Sunday, May 5, 2013

COLONEL THOMAS D DRAKE

Applying similar logic with respect to the US prisoners, the Germans demanded that Colonel Thomas D. Drake, recently commander of the 168th Infantry Regiment, taken prisoner in North Africa no more than two months earlier, travel to Katyn.  However, they were not successful in this, as the Colonel refused to go.   Drake was held in Oflag VII B, located in Eichstätt, Bavaria, which British Lieutenant Peter Conder uniquely among other POW descriptions of their camps as:
“as near to paradise as possible in a prison camp"

The best known of the English-speaking witnesses to Katyn, Lt. Col. John H. Van Vliet, Jr., was not the highest ranking US POW in the III Reich – and pursuant to the initial Nazi plans, he was not the person that was to be sent to Smolensk.
In the spring of 1943, the senior ranking US Army officer in German captivity was Colonel Thomas D. Drake – prisoner No. O-015384.  Drake was certainly a unique individual.  He was born in 1901 in a small coalmining community in West Virginia.  During the World War I he volunteered for army service, where he started as a private, and received the Distinguished Service Cross for his exploits during the war.  He then remained in military service, reaching the rank of an infantry colonel and assignment as regiment commander.  During battles in North Africa (starting in November of 1942), Colonel Drake commanded the 168th Infantry Regiment, which served as part of the 34th Big Red Infantry Division.  Drake was a zealous martinet, and in Tunisia his soldiers called him “Quack Quack”.  As regiment commander he was known for his brutality:
In Tunisia, Col Thomas Drake, of the US army, told his officers to kill any of their men who left the line without permission, adding: "Teach all personnel to hate the Germans, and to kill them at every opportunity. I will notify you when I want prisoners taken.”

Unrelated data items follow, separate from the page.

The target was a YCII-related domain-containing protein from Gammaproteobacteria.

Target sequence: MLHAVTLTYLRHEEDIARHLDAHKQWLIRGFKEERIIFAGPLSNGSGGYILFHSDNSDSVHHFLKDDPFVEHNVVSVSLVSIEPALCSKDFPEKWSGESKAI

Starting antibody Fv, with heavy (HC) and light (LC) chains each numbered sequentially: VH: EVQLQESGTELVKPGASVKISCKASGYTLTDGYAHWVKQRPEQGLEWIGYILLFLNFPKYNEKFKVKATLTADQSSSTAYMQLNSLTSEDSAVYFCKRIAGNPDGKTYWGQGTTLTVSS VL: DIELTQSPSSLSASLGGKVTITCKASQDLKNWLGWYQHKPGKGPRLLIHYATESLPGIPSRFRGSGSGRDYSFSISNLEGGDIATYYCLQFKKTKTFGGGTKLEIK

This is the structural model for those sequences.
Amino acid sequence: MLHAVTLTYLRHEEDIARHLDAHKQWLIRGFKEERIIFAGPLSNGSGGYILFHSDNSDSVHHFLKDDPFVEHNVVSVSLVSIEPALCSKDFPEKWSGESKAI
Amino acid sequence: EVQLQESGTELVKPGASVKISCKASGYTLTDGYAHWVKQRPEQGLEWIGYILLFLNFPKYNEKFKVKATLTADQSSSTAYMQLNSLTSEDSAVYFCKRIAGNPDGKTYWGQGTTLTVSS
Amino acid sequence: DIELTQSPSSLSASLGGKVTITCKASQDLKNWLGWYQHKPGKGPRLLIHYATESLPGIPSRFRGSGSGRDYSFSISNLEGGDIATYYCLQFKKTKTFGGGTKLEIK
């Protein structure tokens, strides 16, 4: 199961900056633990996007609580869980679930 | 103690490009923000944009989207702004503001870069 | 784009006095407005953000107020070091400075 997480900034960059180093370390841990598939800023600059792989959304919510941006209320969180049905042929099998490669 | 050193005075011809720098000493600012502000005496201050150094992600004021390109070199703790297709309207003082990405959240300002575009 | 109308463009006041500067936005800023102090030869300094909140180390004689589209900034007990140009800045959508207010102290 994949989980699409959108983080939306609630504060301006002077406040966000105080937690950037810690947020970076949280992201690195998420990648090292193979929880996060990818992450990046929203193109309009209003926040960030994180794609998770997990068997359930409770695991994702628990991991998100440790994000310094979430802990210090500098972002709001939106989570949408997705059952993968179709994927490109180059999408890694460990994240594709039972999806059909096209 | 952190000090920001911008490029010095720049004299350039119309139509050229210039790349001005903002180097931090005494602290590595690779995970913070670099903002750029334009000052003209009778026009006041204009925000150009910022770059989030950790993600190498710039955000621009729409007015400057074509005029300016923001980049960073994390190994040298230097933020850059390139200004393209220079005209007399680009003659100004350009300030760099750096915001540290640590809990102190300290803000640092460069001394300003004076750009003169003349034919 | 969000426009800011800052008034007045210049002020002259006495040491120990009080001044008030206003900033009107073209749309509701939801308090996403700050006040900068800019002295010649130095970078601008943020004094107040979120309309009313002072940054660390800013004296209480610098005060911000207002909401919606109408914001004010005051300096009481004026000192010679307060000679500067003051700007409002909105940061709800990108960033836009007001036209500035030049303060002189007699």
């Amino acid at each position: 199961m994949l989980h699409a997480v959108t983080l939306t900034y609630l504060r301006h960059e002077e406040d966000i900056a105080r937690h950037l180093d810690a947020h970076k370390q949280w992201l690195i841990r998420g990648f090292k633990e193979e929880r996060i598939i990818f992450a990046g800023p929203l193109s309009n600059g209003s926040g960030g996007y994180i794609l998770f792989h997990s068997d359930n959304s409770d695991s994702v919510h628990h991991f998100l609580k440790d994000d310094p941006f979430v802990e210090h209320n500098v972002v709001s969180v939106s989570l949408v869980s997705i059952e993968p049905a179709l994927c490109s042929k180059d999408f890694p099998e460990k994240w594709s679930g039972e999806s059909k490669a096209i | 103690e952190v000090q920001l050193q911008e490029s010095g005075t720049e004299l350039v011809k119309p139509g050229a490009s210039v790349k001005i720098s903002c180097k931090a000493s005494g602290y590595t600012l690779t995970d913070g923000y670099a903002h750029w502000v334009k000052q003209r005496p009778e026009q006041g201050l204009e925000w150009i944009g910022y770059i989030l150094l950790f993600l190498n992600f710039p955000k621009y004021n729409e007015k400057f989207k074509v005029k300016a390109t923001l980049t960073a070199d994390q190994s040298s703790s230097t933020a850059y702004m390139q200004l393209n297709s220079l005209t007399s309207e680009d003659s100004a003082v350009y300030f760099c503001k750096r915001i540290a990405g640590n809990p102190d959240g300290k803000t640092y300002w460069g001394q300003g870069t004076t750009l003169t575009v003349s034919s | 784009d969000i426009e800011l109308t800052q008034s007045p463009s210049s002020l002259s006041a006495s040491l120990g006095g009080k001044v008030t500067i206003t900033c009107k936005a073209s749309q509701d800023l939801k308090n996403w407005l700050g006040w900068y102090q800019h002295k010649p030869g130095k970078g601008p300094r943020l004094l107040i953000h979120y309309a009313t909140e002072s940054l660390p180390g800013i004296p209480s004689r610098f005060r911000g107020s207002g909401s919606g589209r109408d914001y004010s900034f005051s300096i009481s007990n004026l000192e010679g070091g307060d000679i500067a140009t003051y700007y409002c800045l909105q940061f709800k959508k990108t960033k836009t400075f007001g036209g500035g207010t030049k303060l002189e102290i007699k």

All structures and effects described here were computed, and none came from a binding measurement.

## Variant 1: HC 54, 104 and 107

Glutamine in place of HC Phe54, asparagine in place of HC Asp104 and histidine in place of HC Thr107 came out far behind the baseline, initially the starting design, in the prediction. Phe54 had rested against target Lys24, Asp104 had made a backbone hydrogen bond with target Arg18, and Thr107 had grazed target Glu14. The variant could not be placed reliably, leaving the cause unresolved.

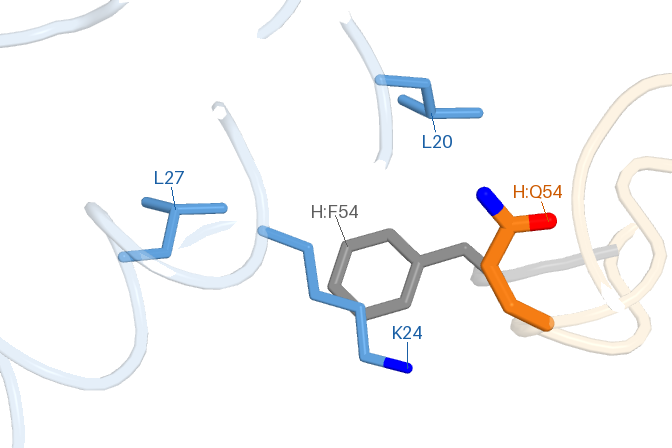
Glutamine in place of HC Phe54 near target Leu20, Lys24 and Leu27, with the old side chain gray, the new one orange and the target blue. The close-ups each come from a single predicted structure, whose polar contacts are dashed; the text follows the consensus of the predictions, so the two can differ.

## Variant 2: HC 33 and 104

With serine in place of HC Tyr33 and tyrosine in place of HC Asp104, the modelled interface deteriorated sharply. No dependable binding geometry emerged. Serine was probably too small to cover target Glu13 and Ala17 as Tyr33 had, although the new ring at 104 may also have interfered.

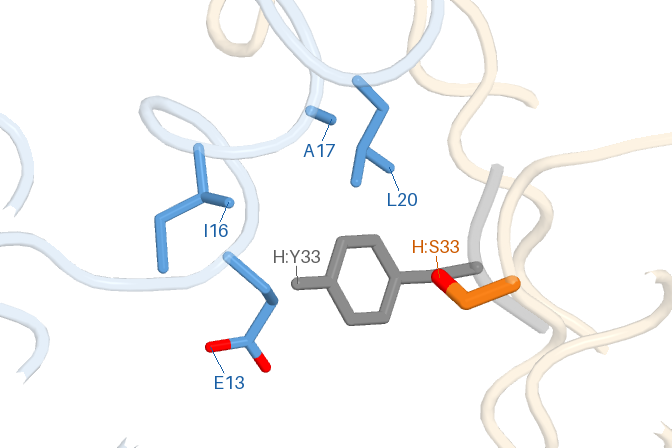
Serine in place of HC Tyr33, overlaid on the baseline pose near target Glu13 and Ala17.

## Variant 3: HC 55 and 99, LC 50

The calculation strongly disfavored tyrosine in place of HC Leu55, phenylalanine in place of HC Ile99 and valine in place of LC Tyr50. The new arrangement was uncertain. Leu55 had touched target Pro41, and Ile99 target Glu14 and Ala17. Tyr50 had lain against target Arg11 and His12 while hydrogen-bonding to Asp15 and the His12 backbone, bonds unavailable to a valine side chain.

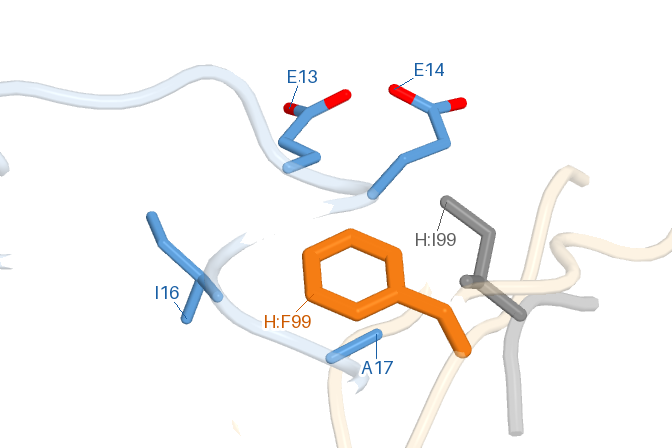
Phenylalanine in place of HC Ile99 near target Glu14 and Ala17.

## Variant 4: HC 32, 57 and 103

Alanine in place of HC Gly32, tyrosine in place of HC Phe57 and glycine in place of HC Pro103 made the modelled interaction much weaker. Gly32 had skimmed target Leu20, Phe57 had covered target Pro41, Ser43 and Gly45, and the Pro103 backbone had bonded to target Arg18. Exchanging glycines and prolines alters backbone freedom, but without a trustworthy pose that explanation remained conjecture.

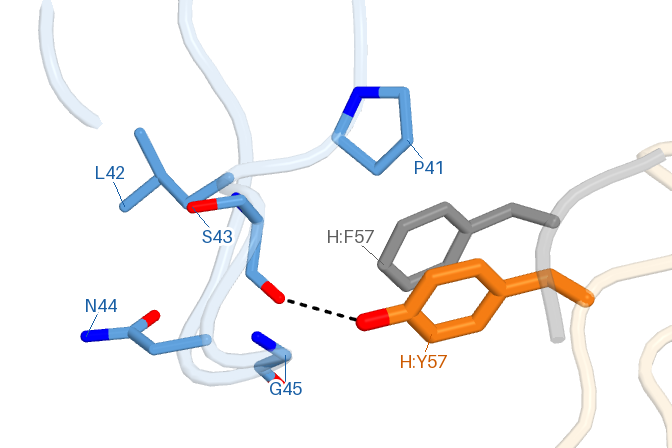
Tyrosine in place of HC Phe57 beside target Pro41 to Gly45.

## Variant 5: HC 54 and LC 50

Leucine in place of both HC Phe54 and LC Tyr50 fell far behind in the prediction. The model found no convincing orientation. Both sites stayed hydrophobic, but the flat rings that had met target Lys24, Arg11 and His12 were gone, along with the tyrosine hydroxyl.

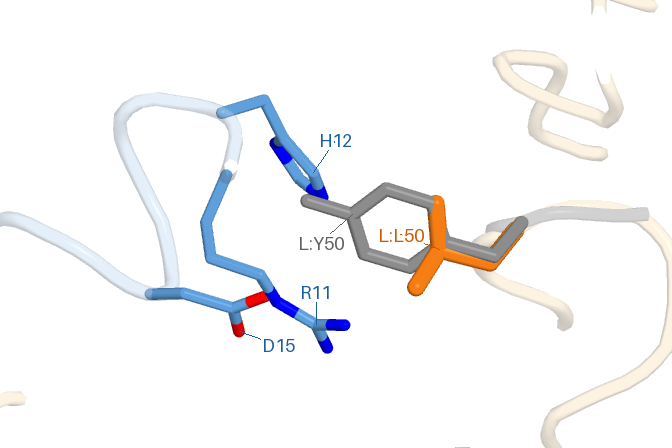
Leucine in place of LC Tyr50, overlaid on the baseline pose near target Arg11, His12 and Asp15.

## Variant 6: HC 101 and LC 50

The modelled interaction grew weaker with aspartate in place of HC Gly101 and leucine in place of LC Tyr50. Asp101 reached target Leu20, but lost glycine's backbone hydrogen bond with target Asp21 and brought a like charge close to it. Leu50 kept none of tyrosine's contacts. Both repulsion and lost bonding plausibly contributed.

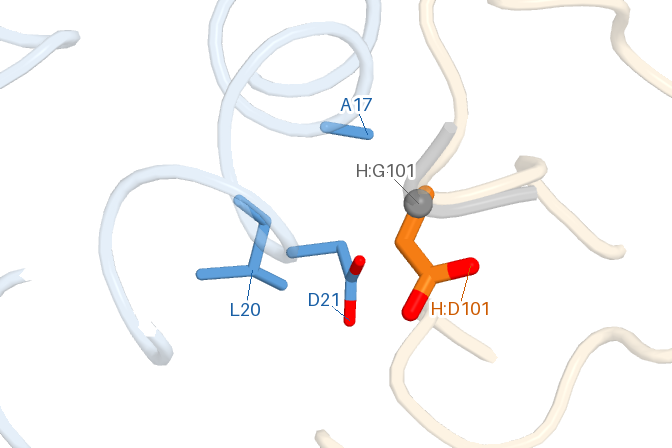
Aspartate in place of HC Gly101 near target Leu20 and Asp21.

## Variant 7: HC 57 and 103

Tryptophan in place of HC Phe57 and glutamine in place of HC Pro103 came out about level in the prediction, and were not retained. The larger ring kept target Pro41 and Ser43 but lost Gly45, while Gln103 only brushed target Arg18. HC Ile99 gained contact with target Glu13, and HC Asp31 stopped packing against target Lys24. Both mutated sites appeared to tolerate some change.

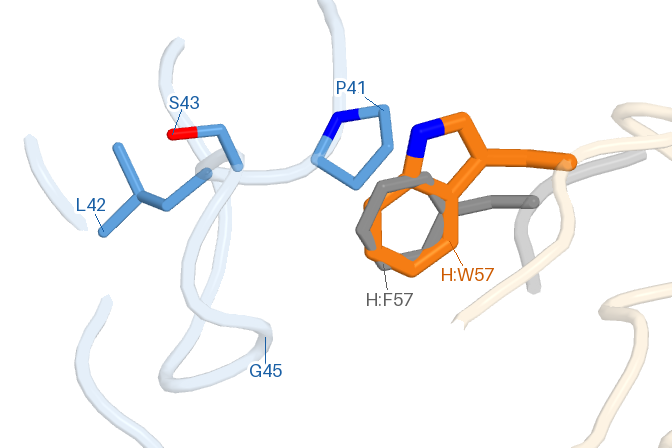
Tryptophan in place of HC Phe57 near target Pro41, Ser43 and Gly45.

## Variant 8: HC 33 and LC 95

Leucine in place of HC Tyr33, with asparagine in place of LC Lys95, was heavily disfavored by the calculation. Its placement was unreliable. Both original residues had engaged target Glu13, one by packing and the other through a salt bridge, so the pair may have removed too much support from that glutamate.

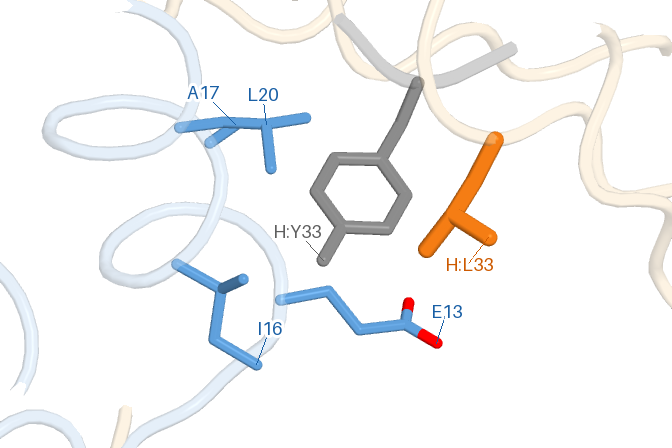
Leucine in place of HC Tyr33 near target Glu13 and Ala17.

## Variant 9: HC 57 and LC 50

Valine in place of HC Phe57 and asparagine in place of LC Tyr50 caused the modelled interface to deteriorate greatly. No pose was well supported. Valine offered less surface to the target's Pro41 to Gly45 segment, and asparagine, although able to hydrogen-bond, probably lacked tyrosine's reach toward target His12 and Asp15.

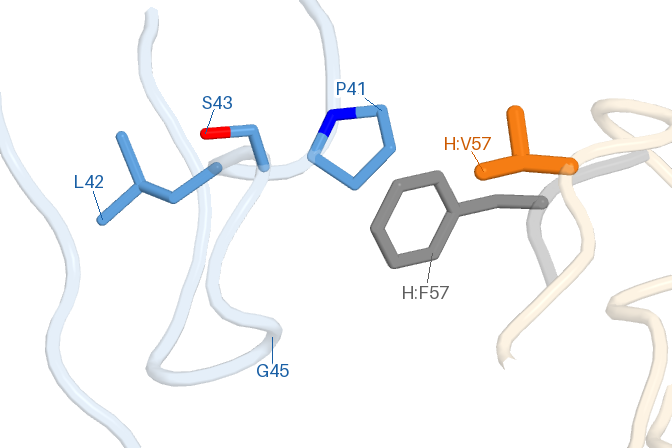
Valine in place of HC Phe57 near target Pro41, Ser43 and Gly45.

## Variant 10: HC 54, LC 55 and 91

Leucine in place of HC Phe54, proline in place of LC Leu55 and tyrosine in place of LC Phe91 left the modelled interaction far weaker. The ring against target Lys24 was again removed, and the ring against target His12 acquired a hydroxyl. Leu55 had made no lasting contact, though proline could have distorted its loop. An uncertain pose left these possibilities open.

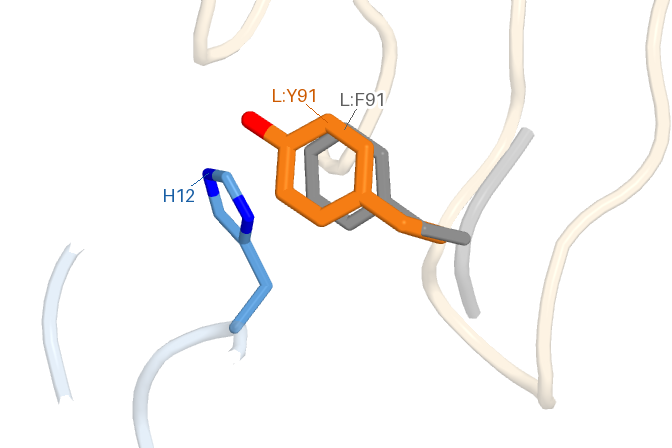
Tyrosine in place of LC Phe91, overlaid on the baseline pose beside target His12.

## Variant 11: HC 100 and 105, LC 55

Lt. Colonel Van Vliet, who at that time assumed command of the III battalion in Drake’s regiment, cordially detested his commander (and wrote about this to his family) and was not singular in this dislike.  In February of 1943, these two officers – together with over 1600 other US Army officers were taken prisoner by the Germans in the battle of Kasserine Pass.  This battle was the first major encounter of the US Army and concurrently it’s first major defeat, and is a battle still studied at the Army College.
Lt. Colonel John K. Waters (son-in-law of General Patton and a later US Army general, was taken prisoner together with Van Vliet and Stewart) reminisced about Colonel Drake in his “Oral History Project” interview.  Waters and Drake were taken to the oflag in Eichstätt; later, when the Germans opened what became the largest US Army Oflag in Szubin (Altburgund) which was numbered Oflag 64, they all were transferred there and Colonel Drake became POW commander of the Oflag.  At the beginning, in the camps where Americans were held, no military structure was observed; however, in Szubin – as Waters recollected, Drake rapidly organized the camp according to the Code of Military Conduct. Waters then proceeded to present as apt a recollection of Colonel Drake’s character as could be found anywhere.  When the camp latrines needed to be emptied out in order to clean them, the Germans demanded that the Americans clean their latrines, they received the following reply:
…These are officers and will be treated as officers…You have those Polish people, those Russian soldiers, they can clean the latrines….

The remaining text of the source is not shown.